Like Frank Zappa, Orwell is one of the artists who I would love to have seen examine the modern world in their own unique styles. In 24-hour rolling news, where in the past wee while we’ve seen a British prime minister almost hounded out of office on the basis of his personality alone, I can imagine Orwell would have been appalled. And yet, it’s possible that he might have defended the hideous game show which bears his signature. In Big Brother we might well have witnessed some terrible low points in popular culture – but Orwell might have been more interested in the reasons why it seemed to so grip the popular imagination. He would also have examined the show’s appeal to commonality, the engendering of a passive acceptance of what might have been termed obscene less than a generation ago and, as one commentator I know put it, in the way celebrity culture has replaced simple gossip over the garden fence; and we know Orwell wasn’t against that.

But most of all, Orwell loved simple things in life. I see a lot of myself in the lad who ran about England’s green fields and grew up keeping them close to his heart. So, my favourite essay of Orwell’s is “Some Thoughts on the Common Toad”. He describes the simple joys of spring, and all the natural wonders to be found on a simple May day – like today – and how no-one can take it away from you. “Atom bombs are piling up the factories, police are prowling through the cities, the lies are streaming through the loudspeakers, but the earth is still going around the sun, and neither the dictators or the bureaucrats, much as they disapprove of the process, can do anything to stop it.” He also focuses on the toad itself, which has “the most beautiful eye of any living creature... liquid gold”, as yet another boost for the little guy, the ignored, the unloved – the great poets seem to ignore this humble little animal when it comes to writing about the joys of spring, he notes.

My one complaint about this fantastic collection is that there’s a couple of crackers missing. In “North and South” Orwell has a terrific swipe at reverse snobbery, the notions that all northerners are tough, are hard-workers and have grit and integrity, while southerners are soft, effete, supercilious profiteers – a complete nonsense, he argues. Meanwhile, in “Revenge Is Sour”, Orwell witnesses first-hand the degrading treatment handed out to German war criminals by a Jewish man in Belgium in the immediate aftermath of the war, contrasting this with the compassion displayed by a Belgian man who is badly affected by the sight of a dead German commando by a bridge. Orwell refutes the whole idea of revenge – indeed, reveals the illusion of revenge - in a quite masterful couple of thousand words. And he even further reveals himself to be a man after my own heart in “A Good Cup of Tea”, that very British of vices. None of these are to be found in this collection, a terrible pity.

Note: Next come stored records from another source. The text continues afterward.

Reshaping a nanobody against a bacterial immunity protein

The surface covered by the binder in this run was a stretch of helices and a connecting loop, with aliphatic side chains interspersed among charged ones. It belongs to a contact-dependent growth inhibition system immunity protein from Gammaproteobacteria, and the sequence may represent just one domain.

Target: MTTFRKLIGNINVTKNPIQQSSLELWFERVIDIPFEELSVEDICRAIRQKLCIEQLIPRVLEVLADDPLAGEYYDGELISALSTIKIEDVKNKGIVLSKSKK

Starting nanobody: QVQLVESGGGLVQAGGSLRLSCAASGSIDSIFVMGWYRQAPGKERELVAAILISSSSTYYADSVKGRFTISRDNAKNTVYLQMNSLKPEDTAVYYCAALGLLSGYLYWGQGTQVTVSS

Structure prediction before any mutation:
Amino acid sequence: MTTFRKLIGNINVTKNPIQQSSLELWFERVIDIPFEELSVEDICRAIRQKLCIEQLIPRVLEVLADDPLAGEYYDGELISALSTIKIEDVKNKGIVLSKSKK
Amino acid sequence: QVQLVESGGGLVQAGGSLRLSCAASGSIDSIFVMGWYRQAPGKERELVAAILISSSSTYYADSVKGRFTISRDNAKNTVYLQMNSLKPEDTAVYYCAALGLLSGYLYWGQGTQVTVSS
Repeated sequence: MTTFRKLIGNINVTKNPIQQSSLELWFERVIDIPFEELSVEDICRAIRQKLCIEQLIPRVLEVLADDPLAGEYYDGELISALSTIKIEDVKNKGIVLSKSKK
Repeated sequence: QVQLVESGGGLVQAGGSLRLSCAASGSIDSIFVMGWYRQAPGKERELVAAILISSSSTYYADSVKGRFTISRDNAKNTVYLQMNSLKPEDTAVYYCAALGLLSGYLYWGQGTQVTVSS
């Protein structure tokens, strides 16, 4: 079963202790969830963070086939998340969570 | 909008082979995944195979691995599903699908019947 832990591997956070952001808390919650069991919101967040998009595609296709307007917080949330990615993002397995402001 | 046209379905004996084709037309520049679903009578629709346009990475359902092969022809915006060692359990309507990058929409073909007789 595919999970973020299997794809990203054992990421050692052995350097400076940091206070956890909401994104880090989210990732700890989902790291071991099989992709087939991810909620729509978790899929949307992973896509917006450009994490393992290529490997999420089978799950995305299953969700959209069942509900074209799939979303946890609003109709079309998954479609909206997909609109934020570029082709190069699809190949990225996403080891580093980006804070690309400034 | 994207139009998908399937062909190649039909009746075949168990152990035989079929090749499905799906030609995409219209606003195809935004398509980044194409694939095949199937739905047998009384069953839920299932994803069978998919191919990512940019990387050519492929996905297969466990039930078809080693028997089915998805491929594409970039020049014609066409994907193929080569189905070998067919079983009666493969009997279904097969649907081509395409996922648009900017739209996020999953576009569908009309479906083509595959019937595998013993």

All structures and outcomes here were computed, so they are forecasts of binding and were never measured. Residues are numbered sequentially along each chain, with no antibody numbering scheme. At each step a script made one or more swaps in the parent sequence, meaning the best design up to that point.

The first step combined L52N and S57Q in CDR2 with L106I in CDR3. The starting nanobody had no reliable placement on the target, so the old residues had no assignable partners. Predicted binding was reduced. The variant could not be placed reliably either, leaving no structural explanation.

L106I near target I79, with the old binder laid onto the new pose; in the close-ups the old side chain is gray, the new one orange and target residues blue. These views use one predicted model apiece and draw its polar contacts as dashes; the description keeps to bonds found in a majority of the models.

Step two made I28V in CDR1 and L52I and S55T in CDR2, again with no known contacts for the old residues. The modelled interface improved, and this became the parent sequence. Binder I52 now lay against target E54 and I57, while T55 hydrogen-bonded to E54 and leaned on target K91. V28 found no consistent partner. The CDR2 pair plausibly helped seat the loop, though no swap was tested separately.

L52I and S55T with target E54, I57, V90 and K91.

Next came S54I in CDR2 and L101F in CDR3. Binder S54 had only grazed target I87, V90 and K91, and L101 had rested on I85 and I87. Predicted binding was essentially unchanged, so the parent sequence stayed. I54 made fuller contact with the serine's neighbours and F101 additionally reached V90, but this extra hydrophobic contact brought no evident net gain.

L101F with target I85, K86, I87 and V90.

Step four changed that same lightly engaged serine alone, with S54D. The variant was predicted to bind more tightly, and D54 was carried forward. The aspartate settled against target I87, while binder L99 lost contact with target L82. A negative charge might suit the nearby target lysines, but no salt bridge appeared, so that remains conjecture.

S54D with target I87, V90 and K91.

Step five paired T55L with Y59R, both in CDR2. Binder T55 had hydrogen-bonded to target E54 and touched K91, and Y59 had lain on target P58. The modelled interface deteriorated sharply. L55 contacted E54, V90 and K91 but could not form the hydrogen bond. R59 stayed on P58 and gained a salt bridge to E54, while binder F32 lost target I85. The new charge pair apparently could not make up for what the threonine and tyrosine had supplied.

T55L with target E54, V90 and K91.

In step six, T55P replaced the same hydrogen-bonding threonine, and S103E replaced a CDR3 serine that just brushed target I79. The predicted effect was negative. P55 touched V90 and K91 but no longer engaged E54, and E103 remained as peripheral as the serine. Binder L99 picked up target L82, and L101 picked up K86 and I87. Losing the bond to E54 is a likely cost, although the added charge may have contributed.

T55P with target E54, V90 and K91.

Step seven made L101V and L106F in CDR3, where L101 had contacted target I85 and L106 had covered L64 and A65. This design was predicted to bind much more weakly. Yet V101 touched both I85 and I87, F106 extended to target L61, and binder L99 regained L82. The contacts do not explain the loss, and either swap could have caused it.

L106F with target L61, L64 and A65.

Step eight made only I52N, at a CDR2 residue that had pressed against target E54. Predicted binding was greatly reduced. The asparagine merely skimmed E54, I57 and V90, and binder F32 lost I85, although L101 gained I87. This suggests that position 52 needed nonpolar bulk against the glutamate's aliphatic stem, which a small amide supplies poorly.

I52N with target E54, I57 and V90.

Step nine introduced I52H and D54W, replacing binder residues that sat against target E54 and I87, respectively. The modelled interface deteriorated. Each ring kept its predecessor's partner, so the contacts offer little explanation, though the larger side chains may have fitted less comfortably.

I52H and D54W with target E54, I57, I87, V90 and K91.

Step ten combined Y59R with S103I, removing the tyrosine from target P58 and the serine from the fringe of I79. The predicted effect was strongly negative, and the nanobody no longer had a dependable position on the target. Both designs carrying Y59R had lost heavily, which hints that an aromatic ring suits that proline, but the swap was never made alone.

So, rather perversely, in my examination of a man who dedicated himself both intellectually and physically against the forces of prejudice, I’ll sum up with one of my own – I am biased; I love this book. Opening it again feels like putting on your favourite pair of jeans, or throwing on your old leather jacket for a night out, or tipping a beer with your best friends on a warm spring night, or simply having a good chat with a neighbour – it’s vital, indispensable and something anyone who’s interested in good writing, fairness and common humanity should own.